= EXERCISE DIRECTIONS =
In full and without alteration, print the records below, minus any images.
★ ★ ★
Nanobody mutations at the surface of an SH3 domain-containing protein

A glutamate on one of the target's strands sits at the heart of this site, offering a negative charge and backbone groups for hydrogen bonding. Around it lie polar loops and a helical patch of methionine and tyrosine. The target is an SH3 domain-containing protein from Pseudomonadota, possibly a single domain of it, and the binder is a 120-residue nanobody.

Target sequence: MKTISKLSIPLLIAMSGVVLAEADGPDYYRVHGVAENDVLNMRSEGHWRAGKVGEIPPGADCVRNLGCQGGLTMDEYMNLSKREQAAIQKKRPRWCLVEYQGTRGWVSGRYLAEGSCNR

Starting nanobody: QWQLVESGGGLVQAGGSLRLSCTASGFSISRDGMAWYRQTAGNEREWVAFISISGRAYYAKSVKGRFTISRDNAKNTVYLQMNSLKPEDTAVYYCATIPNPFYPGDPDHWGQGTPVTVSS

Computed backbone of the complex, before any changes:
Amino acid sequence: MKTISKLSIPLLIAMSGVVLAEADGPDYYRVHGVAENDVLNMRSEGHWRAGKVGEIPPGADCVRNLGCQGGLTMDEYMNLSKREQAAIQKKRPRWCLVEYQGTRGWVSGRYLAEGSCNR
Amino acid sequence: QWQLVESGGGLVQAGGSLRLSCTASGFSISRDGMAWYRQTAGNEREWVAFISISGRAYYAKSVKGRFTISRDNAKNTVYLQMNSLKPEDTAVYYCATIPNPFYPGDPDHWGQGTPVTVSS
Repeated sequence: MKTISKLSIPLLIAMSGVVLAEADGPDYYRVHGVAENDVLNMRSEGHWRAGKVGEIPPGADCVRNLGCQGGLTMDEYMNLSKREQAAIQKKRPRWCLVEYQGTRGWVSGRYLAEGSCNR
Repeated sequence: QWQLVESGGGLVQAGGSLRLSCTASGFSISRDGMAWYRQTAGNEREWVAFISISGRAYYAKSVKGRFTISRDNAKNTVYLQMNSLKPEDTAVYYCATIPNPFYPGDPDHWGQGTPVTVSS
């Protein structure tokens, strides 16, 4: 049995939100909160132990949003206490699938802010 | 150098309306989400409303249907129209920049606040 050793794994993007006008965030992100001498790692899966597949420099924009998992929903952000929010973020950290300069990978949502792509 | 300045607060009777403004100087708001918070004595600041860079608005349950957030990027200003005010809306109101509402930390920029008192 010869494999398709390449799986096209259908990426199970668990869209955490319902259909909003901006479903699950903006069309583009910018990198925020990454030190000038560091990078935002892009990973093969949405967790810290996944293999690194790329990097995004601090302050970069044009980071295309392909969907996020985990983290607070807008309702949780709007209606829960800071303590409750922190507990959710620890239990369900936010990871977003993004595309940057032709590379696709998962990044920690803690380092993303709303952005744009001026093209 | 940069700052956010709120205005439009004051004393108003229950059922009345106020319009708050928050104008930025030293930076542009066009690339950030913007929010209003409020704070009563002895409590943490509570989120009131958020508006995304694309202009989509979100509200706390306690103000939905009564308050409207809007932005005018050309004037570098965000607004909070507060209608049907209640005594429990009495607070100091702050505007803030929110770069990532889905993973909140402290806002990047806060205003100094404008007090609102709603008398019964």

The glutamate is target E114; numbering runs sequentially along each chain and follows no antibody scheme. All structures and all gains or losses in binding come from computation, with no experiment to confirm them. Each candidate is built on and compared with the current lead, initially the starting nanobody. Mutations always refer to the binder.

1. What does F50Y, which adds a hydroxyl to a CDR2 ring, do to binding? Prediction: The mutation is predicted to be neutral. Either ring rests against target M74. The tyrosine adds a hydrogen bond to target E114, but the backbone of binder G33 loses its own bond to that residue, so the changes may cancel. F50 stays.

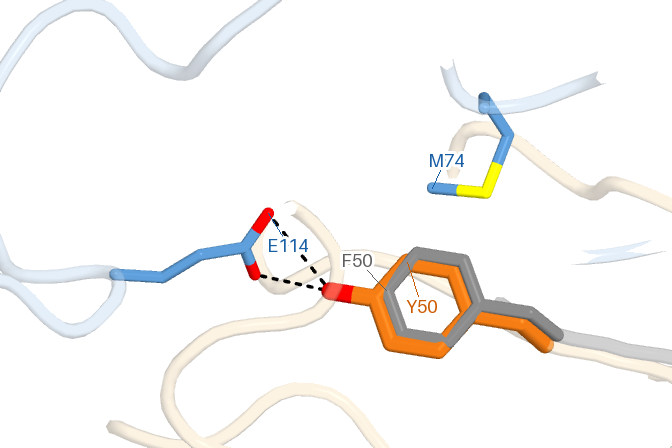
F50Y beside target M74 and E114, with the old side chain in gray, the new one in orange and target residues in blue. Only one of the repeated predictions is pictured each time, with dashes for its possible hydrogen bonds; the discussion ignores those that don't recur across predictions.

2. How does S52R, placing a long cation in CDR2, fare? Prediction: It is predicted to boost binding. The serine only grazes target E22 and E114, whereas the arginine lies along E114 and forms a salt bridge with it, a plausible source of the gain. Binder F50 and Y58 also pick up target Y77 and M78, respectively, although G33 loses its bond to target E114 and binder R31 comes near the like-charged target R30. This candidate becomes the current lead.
★ ★ ★
= RESULT =
Nanobody mutations at the surface of an SH3 domain-containing protein

A glutamate on one of the target's strands sits at the heart of this site, offering a negative charge and backbone groups for hydrogen bonding. Around it lie polar loops and a helical patch of methionine and tyrosine. The target is an SH3 domain-containing protein from Pseudomonadota, possibly a single domain of it, and the binder is a 120-residue nanobody.

Target sequence: MKTISKLSIPLLIAMSGVVLAEADGPDYYRVHGVAENDVLNMRSEGHWRAGKVGEIPPGADCVRNLGCQGGLTMDEYMNLSKREQAAIQKKRPRWCLVEYQGTRGWVSGRYLAEGSCNR

Starting nanobody: QWQLVESGGGLVQAGGSLRLSCTASGFSISRDGMAWYRQTAGNEREWVAFISISGRAYYAKSVKGRFTISRDNAKNTVYLQMNSLKPEDTAVYYCATIPNPFYPGDPDHWGQGTPVTVSS

Computed backbone of the complex, before any changes:
Amino acid sequence: MKTISKLSIPLLIAMSGVVLAEADGPDYYRVHGVAENDVLNMRSEGHWRAGKVGEIPPGADCVRNLGCQGGLTMDEYMNLSKREQAAIQKKRPRWCLVEYQGTRGWVSGRYLAEGSCNR
Amino acid sequence: QWQLVESGGGLVQAGGSLRLSCTASGFSISRDGMAWYRQTAGNEREWVAFISISGRAYYAKSVKGRFTISRDNAKNTVYLQMNSLKPEDTAVYYCATIPNPFYPGDPDHWGQGTPVTVSS
Repeated sequence: MKTISKLSIPLLIAMSGVVLAEADGPDYYRVHGVAENDVLNMRSEGHWRAGKVGEIPPGADCVRNLGCQGGLTMDEYMNLSKREQAAIQKKRPRWCLVEYQGTRGWVSGRYLAEGSCNR
Repeated sequence: QWQLVESGGGLVQAGGSLRLSCTASGFSISRDGMAWYRQTAGNEREWVAFISISGRAYYAKSVKGRFTISRDNAKNTVYLQMNSLKPEDTAVYYCATIPNPFYPGDPDHWGQGTPVTVSS
């Protein structure tokens, strides 16, 4: 049995939100909160132990949003206490699938802010 | 150098309306989400409303249907129209920049606040 050793794994993007006008965030992100001498790692899966597949420099924009998992929903952000929010973020950290300069990978949502792509 | 300045607060009777403004100087708001918070004595600041860079608005349950957030990027200003005010809306109101509402930390920029008192 010869494999398709390449799986096209259908990426199970668990869209955490319902259909909003901006479903699950903006069309583009910018990198925020990454030190000038560091990078935002892009990973093969949405967790810290996944293999690194790329990097995004601090302050970069044009980071295309392909969907996020985990983290607070807008309702949780709007209606829960800071303590409750922190507990959710620890239990369900936010990871977003993004595309940057032709590379696709998962990044920690803690380092993303709303952005744009001026093209 | 940069700052956010709120205005439009004051004393108003229950059922009345106020319009708050928050104008930025030293930076542009066009690339950030913007929010209003409020704070009563002895409590943490509570989120009131958020508006995304694309202009989509979100509200706390306690103000939905009564308050409207809007932005005018050309004037570098965000607004909070507060209608049907209640005594429990009495607070100091702050505007803030929110770069990532889905993973909140402290806002990047806060205003100094404008007090609102709603008398019964």

The glutamate is target E114; numbering runs sequentially along each chain and follows no antibody scheme. All structures and all gains or losses in binding come from computation, with no experiment to confirm them. Each candidate is built on and compared with the current lead, initially the starting nanobody. Mutations always refer to the binder.

1. What does F50Y, which adds a hydroxyl to a CDR2 ring, do to binding? Prediction: The mutation is predicted to be neutral. Either ring rests against target M74. The tyrosine adds a hydrogen bond to target E114, but the backbone of binder G33 loses its own bond to that residue, so the changes may cancel. F50 stays.

F50Y beside target M74 and E114, with the old side chain in gray, the new one in orange and target residues in blue. Only one of the repeated predictions is pictured each time, with dashes for its possible hydrogen bonds; the discussion ignores those that don't recur across predictions.

2. How does S52R, placing a long cation in CDR2, fare? Prediction: It is predicted to boost binding. The serine only grazes target E22 and E114, whereas the arginine lies along E114 and forms a salt bridge with it, a plausible source of the gain. Binder F50 and Y58 also pick up target Y77 and M78, respectively, although G33 loses its bond to target E114 and binder R31 comes near the like-charged target R30. This candidate becomes the current lead.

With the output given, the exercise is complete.